The IAEA report was leaked to the media before the meeting and though it does not use the term ‘violation’, according to reports it states that Iran has failed to meet its obligations to: • Account for nuclear material.

• Report its subsequent processing and use.

• Declare facilities where the material is stored and processed Iran has denied the allegations contained in the IAEA document, insisting it wants to use nuclear energy only for peaceful purposes and not to develop nuclear weapons.

Since 1995, Russia has been helping Iran to build a nuclear power plant at Bushehr in a deal worth at least $800 million to Moscow. Both countries deny a nuclear arms programme and say that it is purely for civilian purposes. Iran has allowed the IAEA to inspect its VVER at Bushehr. That reactor is thought likely to start up in 2004.

After the IAEA report was leaked, the head of the Atomic Energy Organisation of Iran (AEOI), Rezak Aghazadeh, issued a categorical denial that there were additional uranium enrichment facilities in the country, other than the non- operational facility at Natanz, one of the report’s most serious concerns. In a press conference he added that there were no other facilities in Iran that should have been placed under the safeguards of the IAEA, but the Agency wants to inspect Natanz and a heavy water facility elsewhere.

Another concern related to Iran’s 12-year delay in reporting that it had imported natural uranium from China in 1991, and its failure to detail what it has done with this uranim. Aghazadeh said that the small quantity was needed for study purposes and said that at the time, neither China, nor its experts, felt that it was necessary to declare this to the IAEA. It is believed that the IAEA is worried as much about the pattern of delays as the risk that the uranium is ‘missing’.

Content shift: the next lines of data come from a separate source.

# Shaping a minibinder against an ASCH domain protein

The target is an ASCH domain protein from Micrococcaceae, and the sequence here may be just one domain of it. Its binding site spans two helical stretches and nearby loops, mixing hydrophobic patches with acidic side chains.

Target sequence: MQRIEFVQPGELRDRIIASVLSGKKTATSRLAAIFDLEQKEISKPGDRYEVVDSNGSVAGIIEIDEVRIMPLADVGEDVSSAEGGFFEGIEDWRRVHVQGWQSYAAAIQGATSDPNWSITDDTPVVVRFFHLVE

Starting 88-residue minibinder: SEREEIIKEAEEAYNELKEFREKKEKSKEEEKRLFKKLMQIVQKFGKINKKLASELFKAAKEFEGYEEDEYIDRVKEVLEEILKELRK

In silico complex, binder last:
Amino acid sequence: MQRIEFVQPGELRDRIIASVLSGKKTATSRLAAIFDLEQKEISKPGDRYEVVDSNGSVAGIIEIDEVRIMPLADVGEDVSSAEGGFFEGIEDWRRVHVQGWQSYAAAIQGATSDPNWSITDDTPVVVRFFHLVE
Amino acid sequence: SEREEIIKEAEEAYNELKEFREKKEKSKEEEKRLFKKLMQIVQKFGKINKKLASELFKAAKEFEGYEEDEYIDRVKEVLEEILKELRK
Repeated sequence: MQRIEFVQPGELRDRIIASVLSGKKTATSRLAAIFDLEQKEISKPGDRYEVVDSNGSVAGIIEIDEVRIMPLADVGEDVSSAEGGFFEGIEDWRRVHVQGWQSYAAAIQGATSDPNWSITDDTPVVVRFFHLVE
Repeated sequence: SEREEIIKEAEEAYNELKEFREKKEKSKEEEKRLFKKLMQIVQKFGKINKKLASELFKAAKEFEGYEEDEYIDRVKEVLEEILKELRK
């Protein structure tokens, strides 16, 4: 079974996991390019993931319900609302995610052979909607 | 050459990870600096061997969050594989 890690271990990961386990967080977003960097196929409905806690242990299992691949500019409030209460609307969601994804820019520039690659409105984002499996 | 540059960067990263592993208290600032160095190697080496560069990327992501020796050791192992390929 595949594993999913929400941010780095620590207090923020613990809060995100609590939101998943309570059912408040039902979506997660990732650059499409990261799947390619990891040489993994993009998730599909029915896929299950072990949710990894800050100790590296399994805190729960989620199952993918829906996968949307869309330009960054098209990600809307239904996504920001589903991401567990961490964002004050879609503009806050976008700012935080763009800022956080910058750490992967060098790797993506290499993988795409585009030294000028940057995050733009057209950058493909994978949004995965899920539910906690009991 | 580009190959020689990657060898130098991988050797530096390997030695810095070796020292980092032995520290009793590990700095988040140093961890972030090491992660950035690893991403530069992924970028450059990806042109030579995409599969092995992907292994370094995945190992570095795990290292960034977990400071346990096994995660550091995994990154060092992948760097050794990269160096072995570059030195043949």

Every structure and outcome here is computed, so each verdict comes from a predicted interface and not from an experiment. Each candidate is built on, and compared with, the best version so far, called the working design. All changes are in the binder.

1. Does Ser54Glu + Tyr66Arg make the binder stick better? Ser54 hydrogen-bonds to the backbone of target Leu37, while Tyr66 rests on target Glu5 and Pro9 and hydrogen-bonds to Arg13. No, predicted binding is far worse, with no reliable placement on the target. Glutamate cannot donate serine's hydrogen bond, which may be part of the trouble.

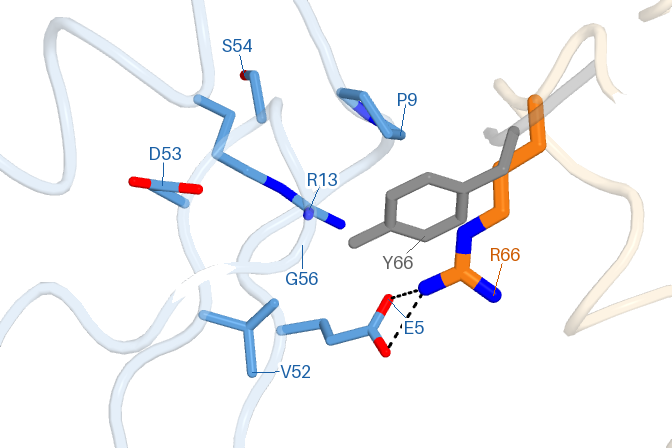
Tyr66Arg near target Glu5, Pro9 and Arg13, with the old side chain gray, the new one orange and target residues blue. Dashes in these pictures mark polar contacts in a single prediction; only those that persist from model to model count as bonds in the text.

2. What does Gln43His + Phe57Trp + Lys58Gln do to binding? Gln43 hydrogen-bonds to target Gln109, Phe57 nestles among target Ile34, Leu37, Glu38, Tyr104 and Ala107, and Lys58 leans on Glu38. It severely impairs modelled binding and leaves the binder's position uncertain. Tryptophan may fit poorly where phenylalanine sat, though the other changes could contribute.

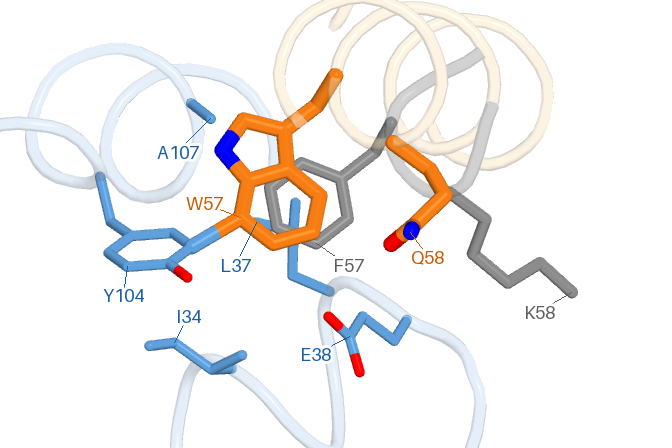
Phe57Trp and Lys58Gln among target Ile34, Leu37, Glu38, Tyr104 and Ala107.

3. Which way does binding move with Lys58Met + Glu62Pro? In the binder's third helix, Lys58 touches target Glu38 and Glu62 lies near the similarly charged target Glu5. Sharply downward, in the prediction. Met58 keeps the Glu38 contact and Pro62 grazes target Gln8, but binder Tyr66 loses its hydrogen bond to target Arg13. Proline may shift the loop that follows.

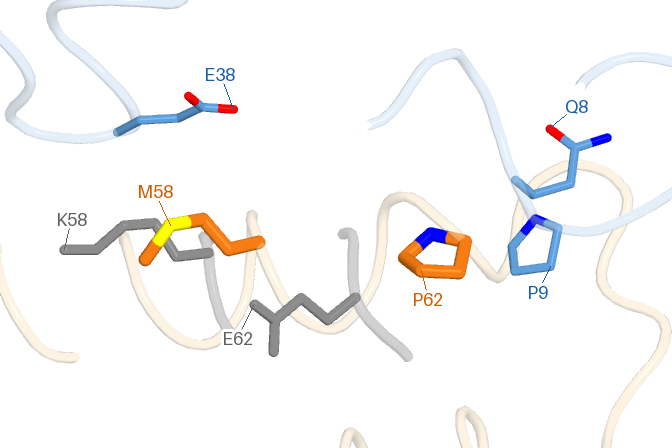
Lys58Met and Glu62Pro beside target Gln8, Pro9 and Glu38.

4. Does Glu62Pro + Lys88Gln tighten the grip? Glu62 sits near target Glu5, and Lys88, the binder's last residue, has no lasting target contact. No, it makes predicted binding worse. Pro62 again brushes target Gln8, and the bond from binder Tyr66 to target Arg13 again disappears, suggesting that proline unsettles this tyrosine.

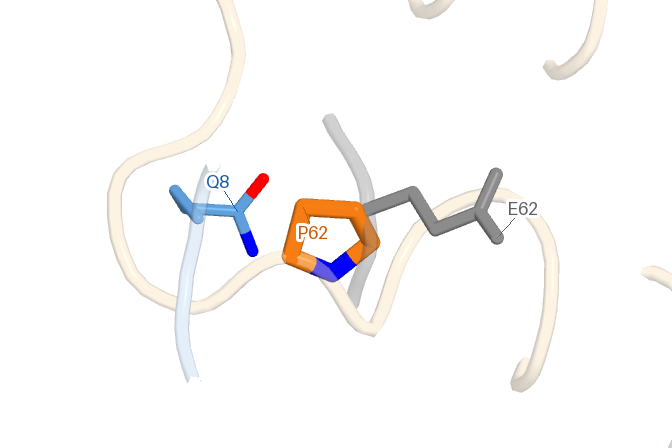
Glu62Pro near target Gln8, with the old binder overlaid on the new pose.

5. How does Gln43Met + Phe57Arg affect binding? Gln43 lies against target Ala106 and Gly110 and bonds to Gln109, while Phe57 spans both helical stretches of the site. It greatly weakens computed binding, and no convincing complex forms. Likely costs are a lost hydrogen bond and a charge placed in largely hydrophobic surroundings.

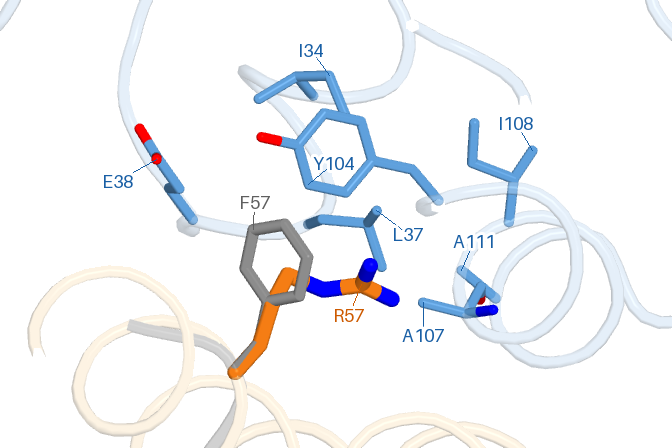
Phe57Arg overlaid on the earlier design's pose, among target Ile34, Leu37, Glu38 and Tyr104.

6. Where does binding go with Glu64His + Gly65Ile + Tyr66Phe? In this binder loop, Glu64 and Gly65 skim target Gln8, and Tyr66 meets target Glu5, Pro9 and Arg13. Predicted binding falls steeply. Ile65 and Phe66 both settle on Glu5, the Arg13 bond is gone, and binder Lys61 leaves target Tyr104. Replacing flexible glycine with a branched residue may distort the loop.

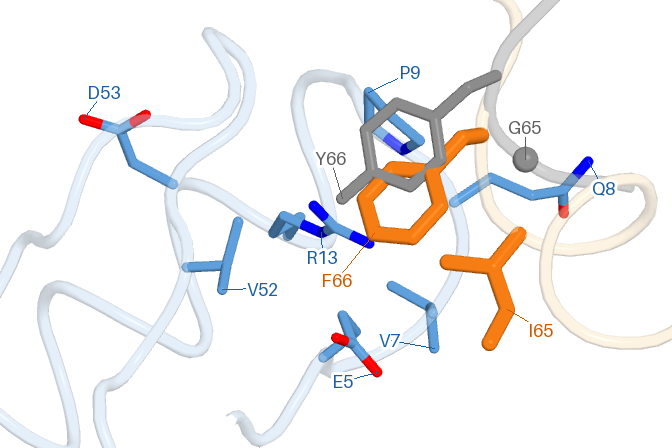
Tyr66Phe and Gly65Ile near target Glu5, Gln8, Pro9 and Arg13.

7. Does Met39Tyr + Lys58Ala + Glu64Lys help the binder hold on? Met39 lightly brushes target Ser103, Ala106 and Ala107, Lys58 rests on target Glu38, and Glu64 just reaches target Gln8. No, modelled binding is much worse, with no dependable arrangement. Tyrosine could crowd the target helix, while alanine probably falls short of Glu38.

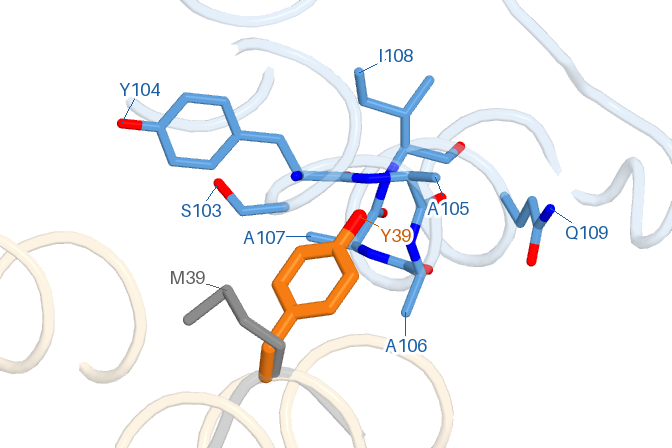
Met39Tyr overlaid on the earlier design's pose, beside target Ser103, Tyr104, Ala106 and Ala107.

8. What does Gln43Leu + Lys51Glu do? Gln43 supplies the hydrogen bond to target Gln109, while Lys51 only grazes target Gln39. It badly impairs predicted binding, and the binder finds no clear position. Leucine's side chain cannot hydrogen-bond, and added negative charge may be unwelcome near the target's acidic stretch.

Iran has also so far declined to sign agreements that would allow tougher international inspections. It has recently blocked a new team of inspectors from looking at whether centrifuge components at Kalaye had been tested with uranium hexaflouride.

In a recent statement, G8 leaders said that the best way of addressing the proliferation implications of Iran’s nuclear programme was by Iran accepting more intrusive safeguards inspections under the Additional Protocol with the IAEA.

The EU has also called for a protocol providing for tougher, short-notice inspections of suspected nuclear sites.